LA PRIMA VOLTA (FA SEMPRE MALE)

Ricordate con chi avete fatto sesso la prima volta, nella vostra vita? Molti salteranno su: si dice con chi avete fatto l’amore o con chi siete andati a letto! Me ne frego, e ripeto: ricordate con chi avete fatto sesso la prima volta, nella vostra vita? La sottile differenza tra amore e sesso proprio non la comprendo. Forse perché non so definire quella brutta cosa con un bel nome che viene chiamata amore; il sesso è quello che è, e il porno è solo l’esibizione di quello che avviene tra le lenzuola.

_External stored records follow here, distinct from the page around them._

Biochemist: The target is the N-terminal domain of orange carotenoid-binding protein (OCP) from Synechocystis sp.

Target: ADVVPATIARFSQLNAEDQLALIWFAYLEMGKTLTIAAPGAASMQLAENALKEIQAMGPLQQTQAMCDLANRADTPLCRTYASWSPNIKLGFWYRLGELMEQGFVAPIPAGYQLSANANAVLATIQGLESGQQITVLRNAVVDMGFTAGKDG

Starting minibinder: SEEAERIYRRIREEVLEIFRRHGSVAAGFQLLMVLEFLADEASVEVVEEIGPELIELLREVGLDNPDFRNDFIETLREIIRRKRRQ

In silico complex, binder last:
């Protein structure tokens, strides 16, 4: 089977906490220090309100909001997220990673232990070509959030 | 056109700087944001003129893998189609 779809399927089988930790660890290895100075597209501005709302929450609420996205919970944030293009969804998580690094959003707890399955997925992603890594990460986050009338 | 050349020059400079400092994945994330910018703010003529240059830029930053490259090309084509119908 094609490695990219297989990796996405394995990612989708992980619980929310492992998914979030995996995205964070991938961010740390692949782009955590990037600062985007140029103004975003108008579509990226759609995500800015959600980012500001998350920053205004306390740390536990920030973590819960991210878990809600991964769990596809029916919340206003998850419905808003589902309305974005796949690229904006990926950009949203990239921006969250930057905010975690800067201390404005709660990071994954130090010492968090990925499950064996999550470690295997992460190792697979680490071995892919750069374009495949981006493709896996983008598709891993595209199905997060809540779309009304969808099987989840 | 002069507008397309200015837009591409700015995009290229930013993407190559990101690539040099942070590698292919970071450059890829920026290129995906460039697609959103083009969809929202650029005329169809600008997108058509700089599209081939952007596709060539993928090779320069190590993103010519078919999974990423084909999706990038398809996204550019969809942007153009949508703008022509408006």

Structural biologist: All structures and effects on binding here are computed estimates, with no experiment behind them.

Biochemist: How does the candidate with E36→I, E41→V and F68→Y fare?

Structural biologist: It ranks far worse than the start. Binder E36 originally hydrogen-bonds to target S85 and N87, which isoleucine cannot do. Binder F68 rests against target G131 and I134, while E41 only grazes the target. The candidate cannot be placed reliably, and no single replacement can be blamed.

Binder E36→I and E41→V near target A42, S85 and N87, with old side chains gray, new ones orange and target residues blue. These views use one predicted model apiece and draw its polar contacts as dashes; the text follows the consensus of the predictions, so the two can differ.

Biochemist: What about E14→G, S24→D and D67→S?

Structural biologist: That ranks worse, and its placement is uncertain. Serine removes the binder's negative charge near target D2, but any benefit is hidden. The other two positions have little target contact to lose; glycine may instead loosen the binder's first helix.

Era il mese di marzo del 1993. Avevo sedici anni. Con i compagni di classe eravamo diretti in gita a Strasburgo e Baden Baden. Sul bus rimasi in disparte a leggere e guardare il paesaggio. Gli altri si stracciavano di alcool e canne. Mi ero portato più libri che vestiti. Riuscii a leggere La lunga marcia all’andata e L’uomo in fuga al ritorno, entrambi di Richard Bachman. I compagni di classe erano tutti con capelli lunghi, chiodo e scarpe da basket e il me stesso di allora, ragazzetto rasato a zero come uno skinhead, con anfibi e felpe a buon mercato veniva un po’ ghettizzato. Non ci badavo. Rimasi estasiato di fronte a un cielo che mi sembrava diverso da quello che vedevo ogni giorno, chiuso in una sorta di eterno ritorno quotidiano, nella provincia torinese dove abitavo da sempre.

Il trattato di Maastricht stava diventando realtà. Provai la sensazione, per la prima volta, di sentirmi europeo. Europeo. Europeo. Nonostante il razzismo di inglesi, francesi, olandesi e tedeschi nei confronti di noi italiani (Italiani? No grazie!), nonostante la consapevolezza che addirittura spagnoli e irlandesi fossero più avanti di noi anni luce, il gusto dell’ Europa colpì tutti noi, al Parlamento Europeo di Strasburgo. Razzismo a parte.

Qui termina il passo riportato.